Большую часть дня я проводила вне дома. Уже тогда я знала, что эта жизнь должна умереть, а взамен ее возникнет другая, непохожая, далекая от этих мест. Каждую ночь я видела во сне маму, она, как всегда, занята была хозяйством, долгами и коровами, которых поразила тяжелая болезнь. «Мама!» — я искала ее близости, но она, как и при жизни, была сердита на всех. Я рассказала ей, что отец привел в дом новую жену. Она, похоже, поняла, о чем речь, но отмахнулась от этого известия.
Осенью я оставила дом.
— Куда? — спросил отец.
— Работать…
— Береги себя и не отклоняйся от пути праведного, — произнес он и, не прибавив ни слова, исчез.

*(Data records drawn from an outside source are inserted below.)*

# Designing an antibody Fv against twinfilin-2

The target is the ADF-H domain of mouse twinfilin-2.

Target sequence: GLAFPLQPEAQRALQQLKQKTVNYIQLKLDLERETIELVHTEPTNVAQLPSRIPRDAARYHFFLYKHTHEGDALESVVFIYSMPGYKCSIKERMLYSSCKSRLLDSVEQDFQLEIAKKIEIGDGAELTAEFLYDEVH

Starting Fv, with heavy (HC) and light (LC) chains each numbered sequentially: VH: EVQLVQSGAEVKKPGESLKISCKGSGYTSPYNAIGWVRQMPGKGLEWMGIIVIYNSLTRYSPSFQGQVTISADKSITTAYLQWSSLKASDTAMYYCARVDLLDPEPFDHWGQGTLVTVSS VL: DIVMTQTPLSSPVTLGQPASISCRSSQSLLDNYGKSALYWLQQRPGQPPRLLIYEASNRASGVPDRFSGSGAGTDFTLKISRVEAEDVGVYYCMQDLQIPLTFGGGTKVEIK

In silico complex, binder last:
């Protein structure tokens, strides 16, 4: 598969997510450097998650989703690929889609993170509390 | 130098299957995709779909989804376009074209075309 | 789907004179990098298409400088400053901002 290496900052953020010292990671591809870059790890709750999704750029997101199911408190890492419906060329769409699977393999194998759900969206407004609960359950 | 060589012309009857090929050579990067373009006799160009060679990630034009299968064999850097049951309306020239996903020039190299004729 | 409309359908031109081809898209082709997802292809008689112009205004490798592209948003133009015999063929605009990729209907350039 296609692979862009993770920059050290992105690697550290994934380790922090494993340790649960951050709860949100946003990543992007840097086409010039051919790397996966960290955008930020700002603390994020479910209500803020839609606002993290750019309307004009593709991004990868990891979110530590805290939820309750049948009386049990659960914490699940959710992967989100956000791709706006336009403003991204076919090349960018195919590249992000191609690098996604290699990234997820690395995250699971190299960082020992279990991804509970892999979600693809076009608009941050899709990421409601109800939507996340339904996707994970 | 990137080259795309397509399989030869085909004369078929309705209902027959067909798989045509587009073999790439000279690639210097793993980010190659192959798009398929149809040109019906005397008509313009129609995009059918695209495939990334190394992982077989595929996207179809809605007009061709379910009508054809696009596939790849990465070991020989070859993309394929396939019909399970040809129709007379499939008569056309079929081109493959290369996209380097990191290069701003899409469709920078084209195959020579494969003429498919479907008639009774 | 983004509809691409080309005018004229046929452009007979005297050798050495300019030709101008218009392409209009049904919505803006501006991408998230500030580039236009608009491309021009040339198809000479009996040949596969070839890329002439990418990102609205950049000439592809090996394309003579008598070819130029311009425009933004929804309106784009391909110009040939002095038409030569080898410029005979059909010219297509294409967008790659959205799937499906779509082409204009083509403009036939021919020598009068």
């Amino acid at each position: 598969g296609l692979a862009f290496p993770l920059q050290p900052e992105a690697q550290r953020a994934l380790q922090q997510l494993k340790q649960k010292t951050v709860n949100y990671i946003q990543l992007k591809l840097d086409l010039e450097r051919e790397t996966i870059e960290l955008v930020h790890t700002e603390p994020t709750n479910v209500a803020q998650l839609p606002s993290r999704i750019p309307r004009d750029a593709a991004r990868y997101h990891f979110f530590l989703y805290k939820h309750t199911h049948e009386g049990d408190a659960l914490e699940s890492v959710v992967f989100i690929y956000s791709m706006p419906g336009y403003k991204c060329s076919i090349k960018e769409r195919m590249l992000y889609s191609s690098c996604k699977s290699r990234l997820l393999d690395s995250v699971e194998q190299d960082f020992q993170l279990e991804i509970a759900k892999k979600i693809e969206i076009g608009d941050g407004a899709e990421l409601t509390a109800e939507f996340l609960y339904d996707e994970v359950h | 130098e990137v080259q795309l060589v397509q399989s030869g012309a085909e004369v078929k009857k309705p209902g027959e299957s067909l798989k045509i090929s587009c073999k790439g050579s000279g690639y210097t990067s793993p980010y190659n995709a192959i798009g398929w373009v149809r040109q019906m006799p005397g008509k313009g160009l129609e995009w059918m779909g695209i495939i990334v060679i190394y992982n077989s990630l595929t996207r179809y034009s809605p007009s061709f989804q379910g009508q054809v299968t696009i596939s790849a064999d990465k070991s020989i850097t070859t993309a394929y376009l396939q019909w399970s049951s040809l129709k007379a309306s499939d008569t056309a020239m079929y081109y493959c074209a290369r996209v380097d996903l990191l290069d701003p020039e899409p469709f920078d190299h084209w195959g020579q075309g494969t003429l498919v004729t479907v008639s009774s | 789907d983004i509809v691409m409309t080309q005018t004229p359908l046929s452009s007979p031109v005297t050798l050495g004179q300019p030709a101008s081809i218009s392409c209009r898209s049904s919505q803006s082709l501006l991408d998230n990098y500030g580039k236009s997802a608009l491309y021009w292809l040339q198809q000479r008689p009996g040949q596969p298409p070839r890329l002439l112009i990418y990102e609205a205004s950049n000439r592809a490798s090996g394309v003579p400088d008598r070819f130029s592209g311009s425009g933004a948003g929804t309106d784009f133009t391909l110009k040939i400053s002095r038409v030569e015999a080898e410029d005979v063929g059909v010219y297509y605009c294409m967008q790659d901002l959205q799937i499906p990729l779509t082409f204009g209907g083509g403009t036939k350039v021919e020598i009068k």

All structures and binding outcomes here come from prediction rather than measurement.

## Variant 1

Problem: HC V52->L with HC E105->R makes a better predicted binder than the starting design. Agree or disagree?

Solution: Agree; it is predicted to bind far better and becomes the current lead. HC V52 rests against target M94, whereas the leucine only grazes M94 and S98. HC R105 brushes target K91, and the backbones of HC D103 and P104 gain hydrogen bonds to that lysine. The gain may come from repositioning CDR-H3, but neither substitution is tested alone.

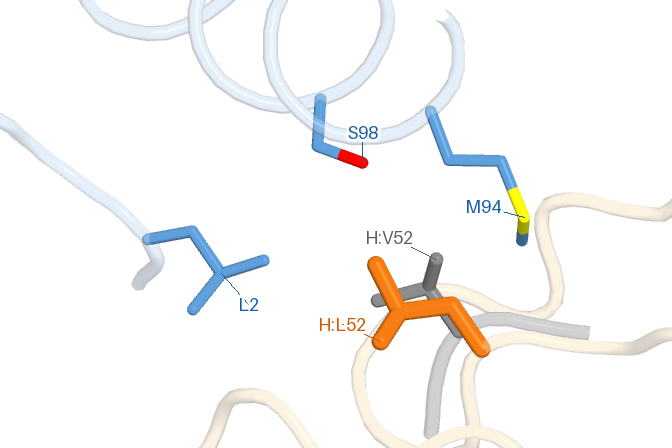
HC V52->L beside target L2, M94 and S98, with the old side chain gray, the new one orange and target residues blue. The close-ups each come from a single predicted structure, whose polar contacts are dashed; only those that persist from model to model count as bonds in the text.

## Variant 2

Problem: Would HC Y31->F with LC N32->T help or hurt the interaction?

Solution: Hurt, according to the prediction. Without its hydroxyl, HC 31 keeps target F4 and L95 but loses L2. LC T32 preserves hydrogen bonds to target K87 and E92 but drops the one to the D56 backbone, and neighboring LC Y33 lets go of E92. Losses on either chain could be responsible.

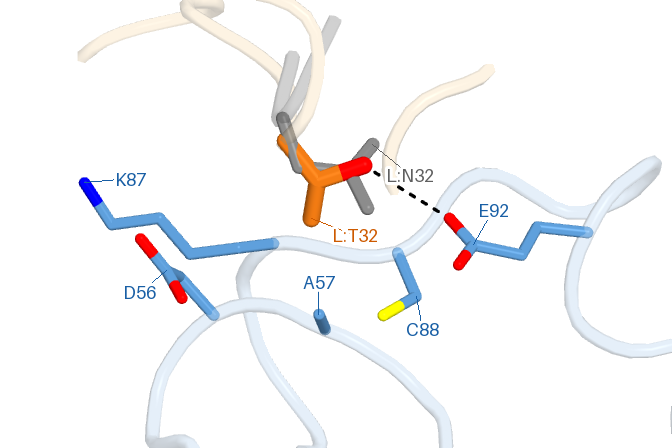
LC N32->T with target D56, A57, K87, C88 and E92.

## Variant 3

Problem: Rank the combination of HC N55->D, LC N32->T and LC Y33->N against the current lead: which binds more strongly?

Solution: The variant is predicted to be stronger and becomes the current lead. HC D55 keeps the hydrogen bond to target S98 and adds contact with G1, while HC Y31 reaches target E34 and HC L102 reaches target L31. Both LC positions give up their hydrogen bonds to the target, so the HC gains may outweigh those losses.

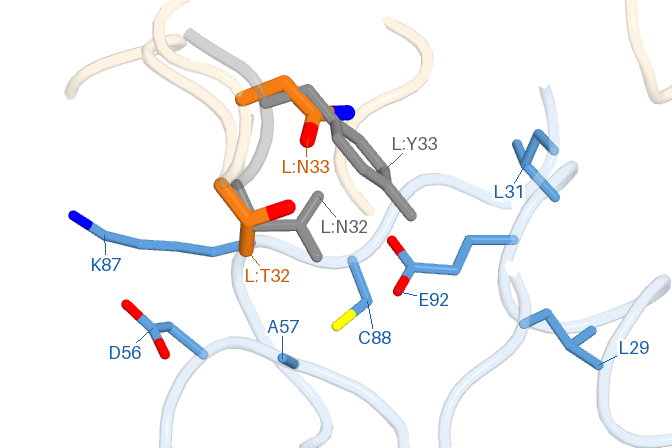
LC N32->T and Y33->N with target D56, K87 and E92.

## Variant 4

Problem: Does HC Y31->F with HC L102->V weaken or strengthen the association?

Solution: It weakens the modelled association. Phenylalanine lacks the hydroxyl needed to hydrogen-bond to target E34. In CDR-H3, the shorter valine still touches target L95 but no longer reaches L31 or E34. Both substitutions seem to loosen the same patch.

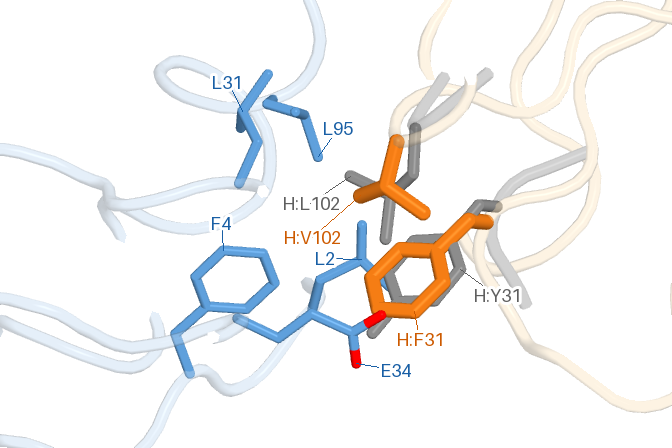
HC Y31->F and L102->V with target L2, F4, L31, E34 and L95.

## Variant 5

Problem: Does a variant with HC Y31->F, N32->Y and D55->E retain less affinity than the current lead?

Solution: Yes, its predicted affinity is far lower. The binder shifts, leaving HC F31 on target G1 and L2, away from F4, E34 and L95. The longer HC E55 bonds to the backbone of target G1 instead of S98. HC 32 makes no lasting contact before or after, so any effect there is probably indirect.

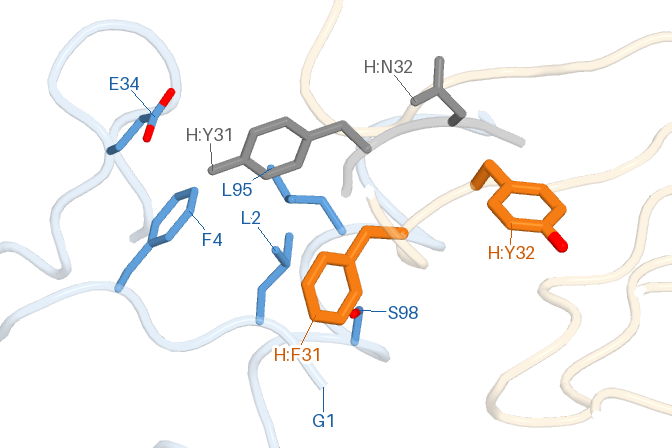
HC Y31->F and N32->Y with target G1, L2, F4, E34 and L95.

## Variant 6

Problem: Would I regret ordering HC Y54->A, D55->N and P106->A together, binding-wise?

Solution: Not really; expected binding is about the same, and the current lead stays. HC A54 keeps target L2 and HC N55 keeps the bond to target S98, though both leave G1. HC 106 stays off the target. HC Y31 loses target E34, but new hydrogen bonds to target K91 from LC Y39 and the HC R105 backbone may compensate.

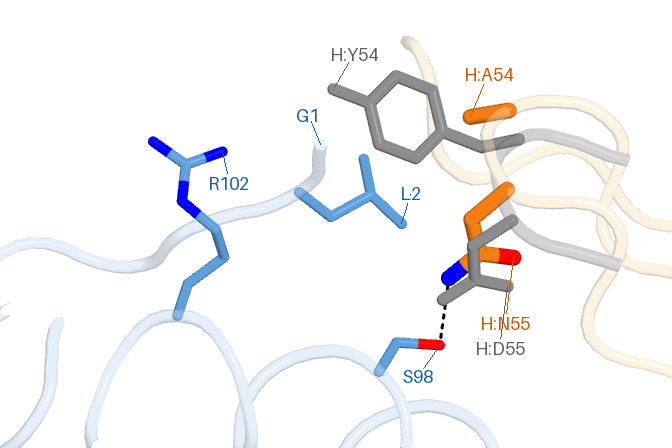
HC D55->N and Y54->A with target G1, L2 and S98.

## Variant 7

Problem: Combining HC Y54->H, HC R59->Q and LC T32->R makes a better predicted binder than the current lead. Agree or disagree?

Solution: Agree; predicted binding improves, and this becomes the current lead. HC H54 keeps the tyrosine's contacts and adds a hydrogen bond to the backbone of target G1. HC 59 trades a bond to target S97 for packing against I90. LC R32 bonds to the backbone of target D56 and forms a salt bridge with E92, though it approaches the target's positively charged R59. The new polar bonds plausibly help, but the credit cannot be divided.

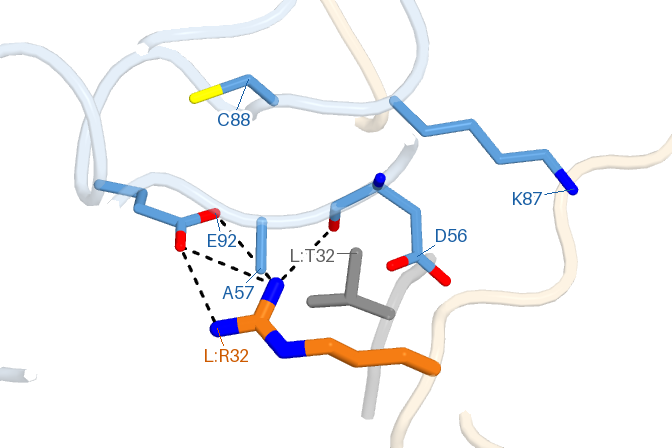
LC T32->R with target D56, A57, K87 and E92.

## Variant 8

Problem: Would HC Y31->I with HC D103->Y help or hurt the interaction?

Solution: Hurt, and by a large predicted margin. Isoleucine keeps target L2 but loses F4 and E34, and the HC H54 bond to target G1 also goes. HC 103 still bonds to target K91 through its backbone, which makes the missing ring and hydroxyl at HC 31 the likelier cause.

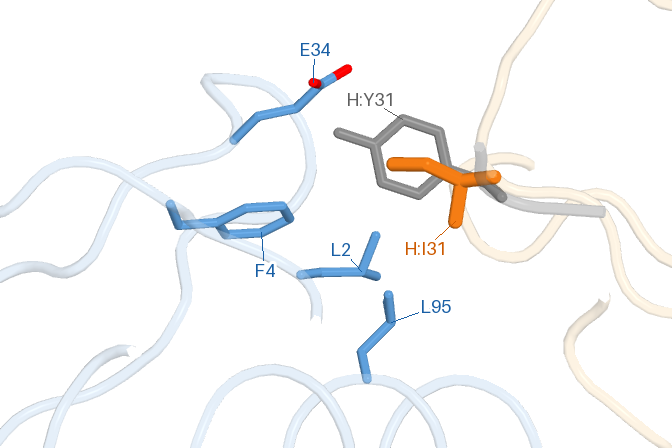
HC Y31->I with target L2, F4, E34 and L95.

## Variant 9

Отец был человеком тяжелым на руку, на мать он не осмоливался ее поднять, но вторую свою жену, я слышала, колотил нещадно. Мне рассказывали, что в последние годы жизни он переменился, стал ходить в церковь по воскресеньям.
Мать свою я ощущаю, как некое неукротимое кипение, но отца вижу воочию, будто он отказывается покинуть сей мир. Летом, много лет тому назад, стоял отец, опершись на вилы с длинным черенком, и причмокивал губами, заигрывая с коровами, будто те — гулящие девки. Коровы глядели на него и улыбались, что доставляло нам великое удовольствие, а отец продолжал причмокивать. Какая-то странная близость установилась между ним и коровами…
Тем летом, отправляясь в школу — я ходила в третий класс, — я услышала голос отца:
— Куда ты идешь?
— В школу, — ответила мама, не повернув головы.
— Зачем это ей нужно? Там ничему не учат.
— Ты не священник. Батюшка велел всех девочек посылать в школу.
— А я говорю: нет! — в нем подымался дух глупого противоречия.
Но мама его не испугалась и сказала:
— Есть Господь на небесах, Он — царь, Он — отец, и Его мы обязаны слушаться, а не тебя.